Definition PN_Counter_init : PN_Counter := (G_Counter_init, G_Counter_init).Then, let’s define increment and decrement functions for a particular
actor, which call the G-Counter increment function on each set. In
this example, we use fst and snd to destructure the PN-Counter
into two seperate counters, and then after we perform the increment we
use pair, the product constructor, to rebuild the PN-Counter.
(* Increment a PN_Counter for a particular actor. *)
Definition PN_Counter_incr actor (clocks : PN_Counter) :=
pair (G_Counter_incr actor (fst clocks)) (snd clocks).
(* Decrement a PN_Counter for a particular actor. *)
Definition PN_Counter_decr actor (clocks : PN_Counter) :=
pair (fst clocks) (G_Counter_incr actor (snd clocks)).Let’s define a function to reveal the current value of the PN-Counter,
by subtracting the values of each counter.
(* Reveal the current value of a PN_Counter. *)
Definition PN_Counter_reveal clocks :=
minus (G_Counter_reveal (fst clocks)) (G_Counter_reveal (snd clocks)).Then, let’s define merge, comparsion, and equality functions, which
leverage the functions we’ve defined over G-Counters.

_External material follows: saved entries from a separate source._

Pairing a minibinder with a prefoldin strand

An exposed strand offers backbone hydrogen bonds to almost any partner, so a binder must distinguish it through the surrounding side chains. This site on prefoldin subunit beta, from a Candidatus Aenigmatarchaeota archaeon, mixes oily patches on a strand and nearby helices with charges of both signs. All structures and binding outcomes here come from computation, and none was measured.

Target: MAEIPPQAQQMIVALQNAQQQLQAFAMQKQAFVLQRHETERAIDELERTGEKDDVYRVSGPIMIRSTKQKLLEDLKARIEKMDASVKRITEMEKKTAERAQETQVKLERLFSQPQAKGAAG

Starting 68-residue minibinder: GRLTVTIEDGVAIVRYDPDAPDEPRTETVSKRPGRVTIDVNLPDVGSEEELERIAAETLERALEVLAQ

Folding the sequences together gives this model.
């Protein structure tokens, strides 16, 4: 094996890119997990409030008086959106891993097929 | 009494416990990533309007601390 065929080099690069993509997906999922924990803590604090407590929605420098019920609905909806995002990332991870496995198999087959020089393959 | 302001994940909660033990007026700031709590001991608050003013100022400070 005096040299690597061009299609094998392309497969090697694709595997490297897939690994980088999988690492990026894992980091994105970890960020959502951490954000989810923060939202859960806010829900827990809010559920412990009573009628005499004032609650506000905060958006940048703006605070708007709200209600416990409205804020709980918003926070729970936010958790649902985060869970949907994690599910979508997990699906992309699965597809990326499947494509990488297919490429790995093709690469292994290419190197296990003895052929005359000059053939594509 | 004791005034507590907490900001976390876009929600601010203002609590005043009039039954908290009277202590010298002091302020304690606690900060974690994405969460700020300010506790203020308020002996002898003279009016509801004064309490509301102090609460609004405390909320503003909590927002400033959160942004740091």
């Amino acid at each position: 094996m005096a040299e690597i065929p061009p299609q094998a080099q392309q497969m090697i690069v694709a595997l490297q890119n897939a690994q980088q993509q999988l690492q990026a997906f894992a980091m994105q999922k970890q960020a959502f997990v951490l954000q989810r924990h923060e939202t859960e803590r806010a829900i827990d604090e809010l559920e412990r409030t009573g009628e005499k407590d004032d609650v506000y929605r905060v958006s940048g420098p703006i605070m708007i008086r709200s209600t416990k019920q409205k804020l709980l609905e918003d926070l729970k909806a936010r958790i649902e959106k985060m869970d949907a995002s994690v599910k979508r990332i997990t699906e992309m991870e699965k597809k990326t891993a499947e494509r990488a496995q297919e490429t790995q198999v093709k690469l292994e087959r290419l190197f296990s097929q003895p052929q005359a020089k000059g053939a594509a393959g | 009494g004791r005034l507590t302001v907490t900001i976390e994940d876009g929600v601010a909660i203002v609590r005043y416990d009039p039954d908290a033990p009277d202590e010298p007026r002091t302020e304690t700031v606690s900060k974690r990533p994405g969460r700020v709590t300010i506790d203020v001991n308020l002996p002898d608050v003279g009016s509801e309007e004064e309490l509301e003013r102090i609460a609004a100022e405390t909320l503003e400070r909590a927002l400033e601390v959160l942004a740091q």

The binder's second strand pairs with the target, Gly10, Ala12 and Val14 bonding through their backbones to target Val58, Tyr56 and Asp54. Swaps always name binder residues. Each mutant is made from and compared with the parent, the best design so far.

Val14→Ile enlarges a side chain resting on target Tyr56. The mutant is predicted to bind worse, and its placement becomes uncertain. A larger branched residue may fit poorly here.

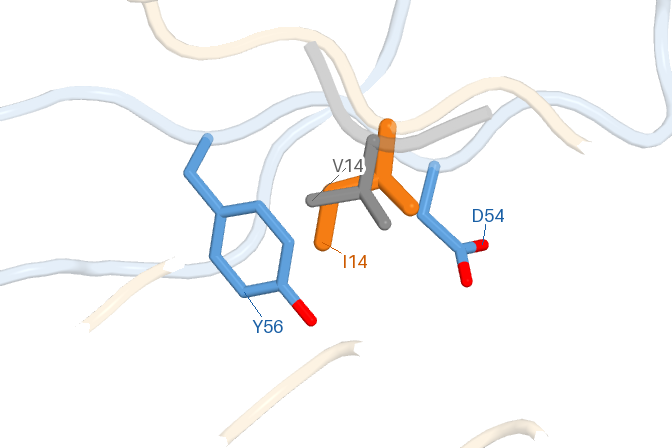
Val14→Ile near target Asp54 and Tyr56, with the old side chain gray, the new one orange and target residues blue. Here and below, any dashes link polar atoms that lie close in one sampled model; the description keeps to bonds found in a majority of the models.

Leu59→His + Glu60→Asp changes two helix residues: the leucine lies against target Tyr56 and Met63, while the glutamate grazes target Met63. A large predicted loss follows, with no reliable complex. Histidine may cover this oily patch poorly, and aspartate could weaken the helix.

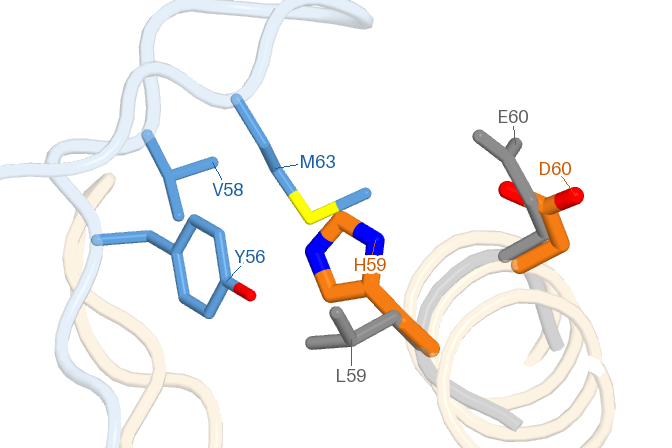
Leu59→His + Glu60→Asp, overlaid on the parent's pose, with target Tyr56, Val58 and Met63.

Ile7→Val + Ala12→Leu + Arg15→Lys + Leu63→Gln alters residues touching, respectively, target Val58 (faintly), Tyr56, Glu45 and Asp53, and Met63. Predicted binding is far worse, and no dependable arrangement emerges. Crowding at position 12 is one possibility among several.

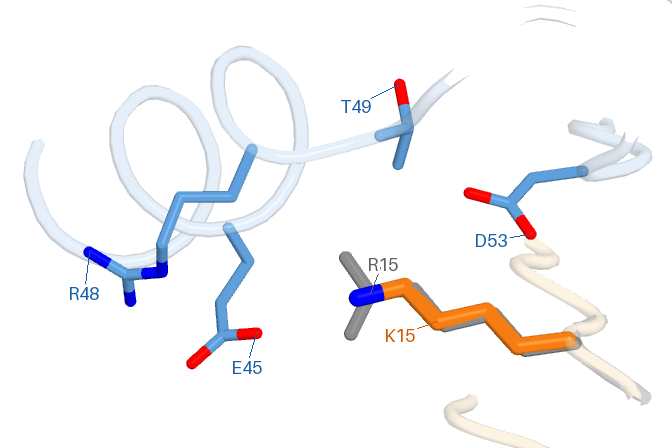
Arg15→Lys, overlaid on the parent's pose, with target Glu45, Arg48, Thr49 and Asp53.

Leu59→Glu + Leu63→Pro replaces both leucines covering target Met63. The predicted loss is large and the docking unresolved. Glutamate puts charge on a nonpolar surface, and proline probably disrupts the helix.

(* Merge two PN_Counters. *)
Definition PN_Counter_merge c1 c2 :=
pair (G_Counter_merge (fst c1) (fst c2))
(G_Counter_merge (snd c1) (snd c2)).
(* Compare two G_Counters. *)
Definition PN_Counter_compare (c1 c2 : PN_Counter) :=
and (G_Counter_compare (fst c1) (fst c2))
(G_Counter_compare (snd c1) (snd c2)).
(* Verify that two PN_Counters are equal. *)
Definition PN_Counter_equal (c1 c2 : PN_Counter) :=
ClockMap.Equal (fst c1) (fst c2) /\ ClockMap.Equal (snd c1) (snd c2).Cool. Now, let’s start proving things.
First, let’s prove that the merge operation commutes. Similar to our
G-Counter proof, we can simply perform the necessary destructuring of
the PN-Counter type, and then apply the lemma we’ve previously defined
which shows that the merge operation on clocks commute.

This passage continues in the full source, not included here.